*AVAILABLE RECORDS:*
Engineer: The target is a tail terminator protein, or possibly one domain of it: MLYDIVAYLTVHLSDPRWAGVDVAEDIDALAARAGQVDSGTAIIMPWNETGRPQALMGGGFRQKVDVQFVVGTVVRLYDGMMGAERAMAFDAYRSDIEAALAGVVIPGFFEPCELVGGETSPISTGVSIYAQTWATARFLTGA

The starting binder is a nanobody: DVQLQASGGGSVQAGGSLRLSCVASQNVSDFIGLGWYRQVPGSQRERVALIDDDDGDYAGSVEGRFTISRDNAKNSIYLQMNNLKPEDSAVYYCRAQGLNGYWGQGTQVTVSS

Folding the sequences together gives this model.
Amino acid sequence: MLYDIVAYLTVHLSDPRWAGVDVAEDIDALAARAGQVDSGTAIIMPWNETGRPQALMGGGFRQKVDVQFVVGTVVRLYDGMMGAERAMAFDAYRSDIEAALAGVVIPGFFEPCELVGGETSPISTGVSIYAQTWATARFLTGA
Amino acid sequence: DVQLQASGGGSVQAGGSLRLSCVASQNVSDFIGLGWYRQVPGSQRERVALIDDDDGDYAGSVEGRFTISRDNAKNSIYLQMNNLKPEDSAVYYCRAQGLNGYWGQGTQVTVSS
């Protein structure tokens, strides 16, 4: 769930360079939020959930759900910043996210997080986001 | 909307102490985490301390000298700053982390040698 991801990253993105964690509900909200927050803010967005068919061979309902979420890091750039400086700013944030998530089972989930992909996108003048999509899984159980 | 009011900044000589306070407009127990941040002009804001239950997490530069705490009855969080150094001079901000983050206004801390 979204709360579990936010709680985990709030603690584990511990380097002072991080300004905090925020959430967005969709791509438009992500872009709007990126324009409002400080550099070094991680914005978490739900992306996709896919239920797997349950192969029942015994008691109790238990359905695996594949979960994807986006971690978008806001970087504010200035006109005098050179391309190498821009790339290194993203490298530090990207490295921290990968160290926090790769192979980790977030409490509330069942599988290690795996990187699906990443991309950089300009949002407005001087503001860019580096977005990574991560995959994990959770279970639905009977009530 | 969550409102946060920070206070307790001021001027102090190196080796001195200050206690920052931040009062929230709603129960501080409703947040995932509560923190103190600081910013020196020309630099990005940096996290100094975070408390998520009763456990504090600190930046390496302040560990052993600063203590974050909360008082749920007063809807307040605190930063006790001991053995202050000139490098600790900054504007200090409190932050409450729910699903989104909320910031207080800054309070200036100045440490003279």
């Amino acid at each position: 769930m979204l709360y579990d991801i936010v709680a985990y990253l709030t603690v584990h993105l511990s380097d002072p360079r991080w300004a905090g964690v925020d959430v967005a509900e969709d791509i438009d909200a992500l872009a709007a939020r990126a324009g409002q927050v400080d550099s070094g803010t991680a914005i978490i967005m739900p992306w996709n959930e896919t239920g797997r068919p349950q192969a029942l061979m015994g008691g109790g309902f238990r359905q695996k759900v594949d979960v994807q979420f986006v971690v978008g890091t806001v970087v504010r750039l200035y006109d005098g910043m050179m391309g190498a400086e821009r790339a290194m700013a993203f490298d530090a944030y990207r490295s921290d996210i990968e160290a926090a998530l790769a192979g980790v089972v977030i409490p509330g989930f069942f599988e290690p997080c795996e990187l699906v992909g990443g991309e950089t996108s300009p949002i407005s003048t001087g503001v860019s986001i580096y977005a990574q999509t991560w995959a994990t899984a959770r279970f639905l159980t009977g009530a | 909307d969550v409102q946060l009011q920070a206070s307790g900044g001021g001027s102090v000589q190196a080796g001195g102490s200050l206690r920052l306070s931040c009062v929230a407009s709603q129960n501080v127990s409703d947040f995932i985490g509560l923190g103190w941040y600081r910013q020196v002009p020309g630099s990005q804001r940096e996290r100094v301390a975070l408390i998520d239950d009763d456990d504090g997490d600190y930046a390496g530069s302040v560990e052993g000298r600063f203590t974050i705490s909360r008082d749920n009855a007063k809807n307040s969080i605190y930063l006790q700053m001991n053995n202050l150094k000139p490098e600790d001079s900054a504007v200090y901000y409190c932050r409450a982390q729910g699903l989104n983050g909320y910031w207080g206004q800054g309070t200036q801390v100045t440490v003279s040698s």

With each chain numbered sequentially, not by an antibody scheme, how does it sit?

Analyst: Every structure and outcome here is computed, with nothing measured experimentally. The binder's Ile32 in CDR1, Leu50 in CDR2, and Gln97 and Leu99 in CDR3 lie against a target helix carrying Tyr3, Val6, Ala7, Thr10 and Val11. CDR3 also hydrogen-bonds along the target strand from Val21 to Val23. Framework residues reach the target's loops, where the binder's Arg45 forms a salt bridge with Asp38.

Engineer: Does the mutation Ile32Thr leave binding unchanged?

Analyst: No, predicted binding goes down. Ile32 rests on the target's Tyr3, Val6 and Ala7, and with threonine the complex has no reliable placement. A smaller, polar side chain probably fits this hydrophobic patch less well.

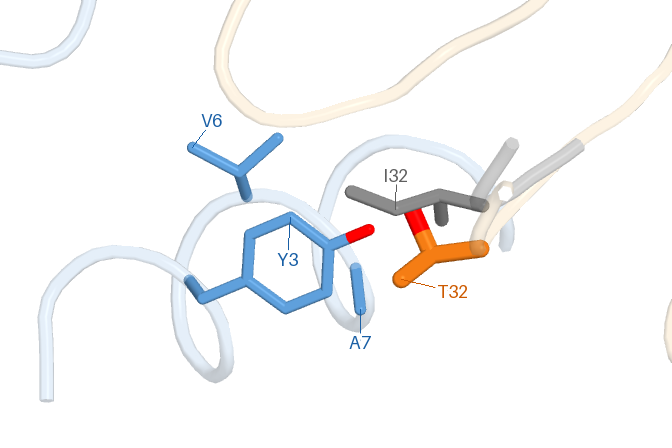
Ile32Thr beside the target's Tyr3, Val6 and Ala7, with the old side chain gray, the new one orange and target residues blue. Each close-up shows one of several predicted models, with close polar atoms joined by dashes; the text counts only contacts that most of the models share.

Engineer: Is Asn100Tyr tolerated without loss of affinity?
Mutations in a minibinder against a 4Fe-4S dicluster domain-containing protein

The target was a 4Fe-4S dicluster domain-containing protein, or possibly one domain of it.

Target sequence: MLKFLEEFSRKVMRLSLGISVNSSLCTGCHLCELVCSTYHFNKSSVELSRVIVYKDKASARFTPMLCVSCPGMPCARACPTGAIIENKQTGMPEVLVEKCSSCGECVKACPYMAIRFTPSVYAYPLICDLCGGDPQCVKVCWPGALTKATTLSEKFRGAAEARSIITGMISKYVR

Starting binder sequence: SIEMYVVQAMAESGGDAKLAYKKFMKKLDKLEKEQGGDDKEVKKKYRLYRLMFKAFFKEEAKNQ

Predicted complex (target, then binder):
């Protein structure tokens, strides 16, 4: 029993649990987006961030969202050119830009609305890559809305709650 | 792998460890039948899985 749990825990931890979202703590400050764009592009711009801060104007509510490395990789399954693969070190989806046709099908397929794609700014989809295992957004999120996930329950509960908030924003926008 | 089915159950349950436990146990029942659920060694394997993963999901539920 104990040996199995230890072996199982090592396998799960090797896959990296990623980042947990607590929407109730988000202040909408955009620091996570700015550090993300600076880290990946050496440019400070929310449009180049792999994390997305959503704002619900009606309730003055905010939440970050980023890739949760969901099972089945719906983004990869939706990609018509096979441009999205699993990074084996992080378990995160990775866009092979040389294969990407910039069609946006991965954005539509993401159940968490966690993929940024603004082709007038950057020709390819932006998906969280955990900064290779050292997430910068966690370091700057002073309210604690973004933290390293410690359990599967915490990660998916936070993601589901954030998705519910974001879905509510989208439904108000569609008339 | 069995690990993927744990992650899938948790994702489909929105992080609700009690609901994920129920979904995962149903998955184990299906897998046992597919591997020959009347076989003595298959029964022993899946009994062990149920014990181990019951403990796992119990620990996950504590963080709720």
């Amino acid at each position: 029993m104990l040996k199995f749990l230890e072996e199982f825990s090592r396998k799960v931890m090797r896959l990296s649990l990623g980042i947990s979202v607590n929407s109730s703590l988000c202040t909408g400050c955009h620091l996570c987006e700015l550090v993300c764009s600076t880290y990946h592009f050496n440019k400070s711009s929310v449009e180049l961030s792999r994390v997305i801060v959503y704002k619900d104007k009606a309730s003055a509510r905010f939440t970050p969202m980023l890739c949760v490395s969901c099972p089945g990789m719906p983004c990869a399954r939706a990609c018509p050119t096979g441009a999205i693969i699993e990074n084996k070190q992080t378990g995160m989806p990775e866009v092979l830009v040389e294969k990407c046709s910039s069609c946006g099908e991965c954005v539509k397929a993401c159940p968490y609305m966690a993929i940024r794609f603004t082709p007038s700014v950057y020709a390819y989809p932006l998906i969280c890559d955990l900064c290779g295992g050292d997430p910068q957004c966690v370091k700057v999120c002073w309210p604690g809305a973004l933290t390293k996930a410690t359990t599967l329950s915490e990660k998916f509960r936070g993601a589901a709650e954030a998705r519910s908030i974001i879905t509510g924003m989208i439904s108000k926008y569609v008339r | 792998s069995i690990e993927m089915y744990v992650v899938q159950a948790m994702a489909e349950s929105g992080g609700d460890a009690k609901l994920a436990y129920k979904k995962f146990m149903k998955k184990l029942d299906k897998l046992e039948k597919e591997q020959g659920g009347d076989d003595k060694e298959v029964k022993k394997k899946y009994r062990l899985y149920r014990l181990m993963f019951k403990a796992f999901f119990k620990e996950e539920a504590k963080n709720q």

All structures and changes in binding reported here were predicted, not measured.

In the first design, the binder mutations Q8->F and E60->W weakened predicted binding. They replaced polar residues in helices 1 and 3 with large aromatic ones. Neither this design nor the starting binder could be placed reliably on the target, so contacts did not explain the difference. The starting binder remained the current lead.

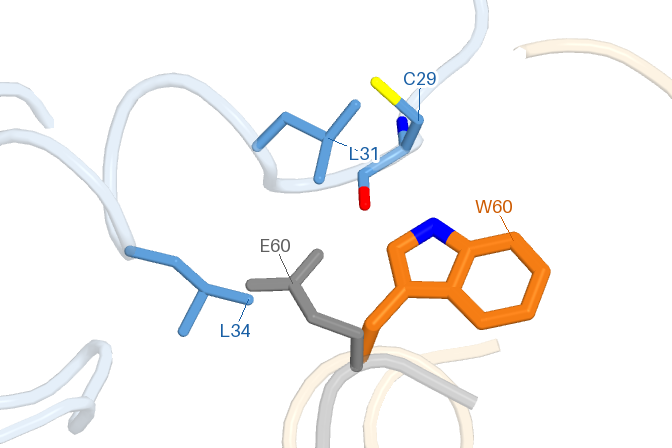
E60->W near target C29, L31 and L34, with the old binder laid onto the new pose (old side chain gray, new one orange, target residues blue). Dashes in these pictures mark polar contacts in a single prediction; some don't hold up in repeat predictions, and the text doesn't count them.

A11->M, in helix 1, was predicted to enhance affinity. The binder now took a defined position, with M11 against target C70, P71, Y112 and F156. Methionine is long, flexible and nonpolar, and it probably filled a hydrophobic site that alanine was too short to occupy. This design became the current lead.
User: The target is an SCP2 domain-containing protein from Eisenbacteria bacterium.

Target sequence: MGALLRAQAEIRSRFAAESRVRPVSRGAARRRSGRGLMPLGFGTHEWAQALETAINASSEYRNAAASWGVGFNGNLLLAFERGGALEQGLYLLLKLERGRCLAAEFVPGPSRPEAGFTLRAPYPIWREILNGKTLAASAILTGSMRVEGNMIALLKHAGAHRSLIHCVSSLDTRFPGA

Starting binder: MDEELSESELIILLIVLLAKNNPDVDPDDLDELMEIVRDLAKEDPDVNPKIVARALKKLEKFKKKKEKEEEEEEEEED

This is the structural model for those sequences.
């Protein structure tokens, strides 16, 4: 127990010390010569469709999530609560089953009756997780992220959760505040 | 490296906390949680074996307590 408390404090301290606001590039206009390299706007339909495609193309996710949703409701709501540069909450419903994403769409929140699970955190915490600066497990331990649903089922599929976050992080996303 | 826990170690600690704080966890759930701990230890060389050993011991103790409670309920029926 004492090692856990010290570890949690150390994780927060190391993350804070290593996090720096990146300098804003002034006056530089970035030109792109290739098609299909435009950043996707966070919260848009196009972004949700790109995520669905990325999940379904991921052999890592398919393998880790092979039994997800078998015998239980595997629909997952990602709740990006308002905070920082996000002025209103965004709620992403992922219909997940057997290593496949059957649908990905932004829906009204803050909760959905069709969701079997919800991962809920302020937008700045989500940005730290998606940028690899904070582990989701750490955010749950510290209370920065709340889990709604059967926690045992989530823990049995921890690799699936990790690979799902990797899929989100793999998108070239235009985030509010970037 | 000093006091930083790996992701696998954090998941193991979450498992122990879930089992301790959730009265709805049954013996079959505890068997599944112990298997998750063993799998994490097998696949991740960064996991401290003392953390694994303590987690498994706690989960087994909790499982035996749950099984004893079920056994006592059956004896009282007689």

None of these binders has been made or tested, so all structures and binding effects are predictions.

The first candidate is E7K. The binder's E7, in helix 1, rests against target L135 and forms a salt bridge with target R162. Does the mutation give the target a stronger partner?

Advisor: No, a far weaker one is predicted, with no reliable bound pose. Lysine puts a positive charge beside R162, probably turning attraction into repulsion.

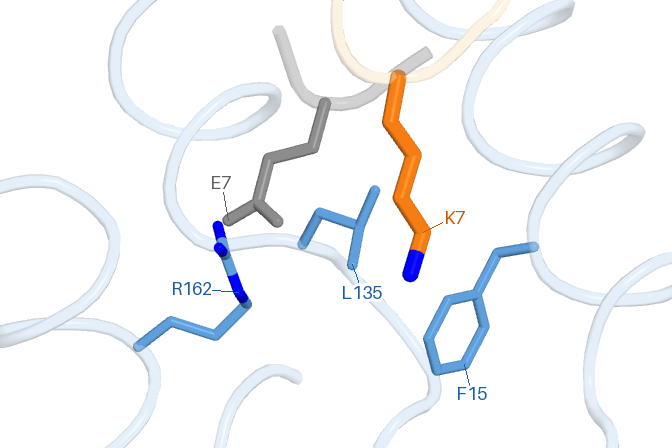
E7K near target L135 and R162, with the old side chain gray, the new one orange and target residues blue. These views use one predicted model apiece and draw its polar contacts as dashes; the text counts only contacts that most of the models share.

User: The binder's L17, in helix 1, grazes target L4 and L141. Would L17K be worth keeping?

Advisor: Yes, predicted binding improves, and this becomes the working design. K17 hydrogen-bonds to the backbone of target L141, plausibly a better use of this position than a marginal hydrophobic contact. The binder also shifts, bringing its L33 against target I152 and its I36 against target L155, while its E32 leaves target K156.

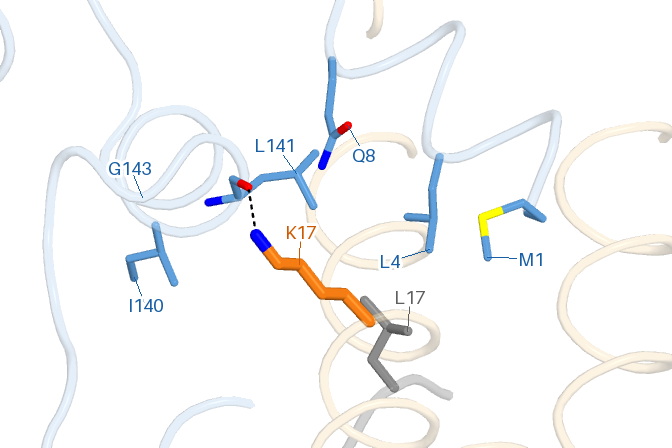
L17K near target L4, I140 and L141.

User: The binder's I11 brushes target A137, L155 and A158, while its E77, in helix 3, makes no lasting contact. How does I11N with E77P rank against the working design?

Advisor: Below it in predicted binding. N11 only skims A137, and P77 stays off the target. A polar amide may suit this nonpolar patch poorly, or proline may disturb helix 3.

*WHAT YOU SHOULD DO:* Give back the exact lines above, running from the one that has "Engineer: Does the" through the one that has "Ile32Thr beside the", with nothing added and no pictures.

*TASK OUTPUT:*
Engineer: Does the mutation Ile32Thr leave binding unchanged?

Analyst: No, predicted binding goes down. Ile32 rests on the target's Tyr3, Val6 and Ala7, and with threonine the complex has no reliable placement. A smaller, polar side chain probably fits this hydrophobic patch less well.

Ile32Thr beside the target's Tyr3, Val6 and Ala7, with the old side chain gray, the new one orange and target residues blue. Each close-up shows one of several predicted models, with close polar atoms joined by dashes; the text counts only contacts that most of the models share.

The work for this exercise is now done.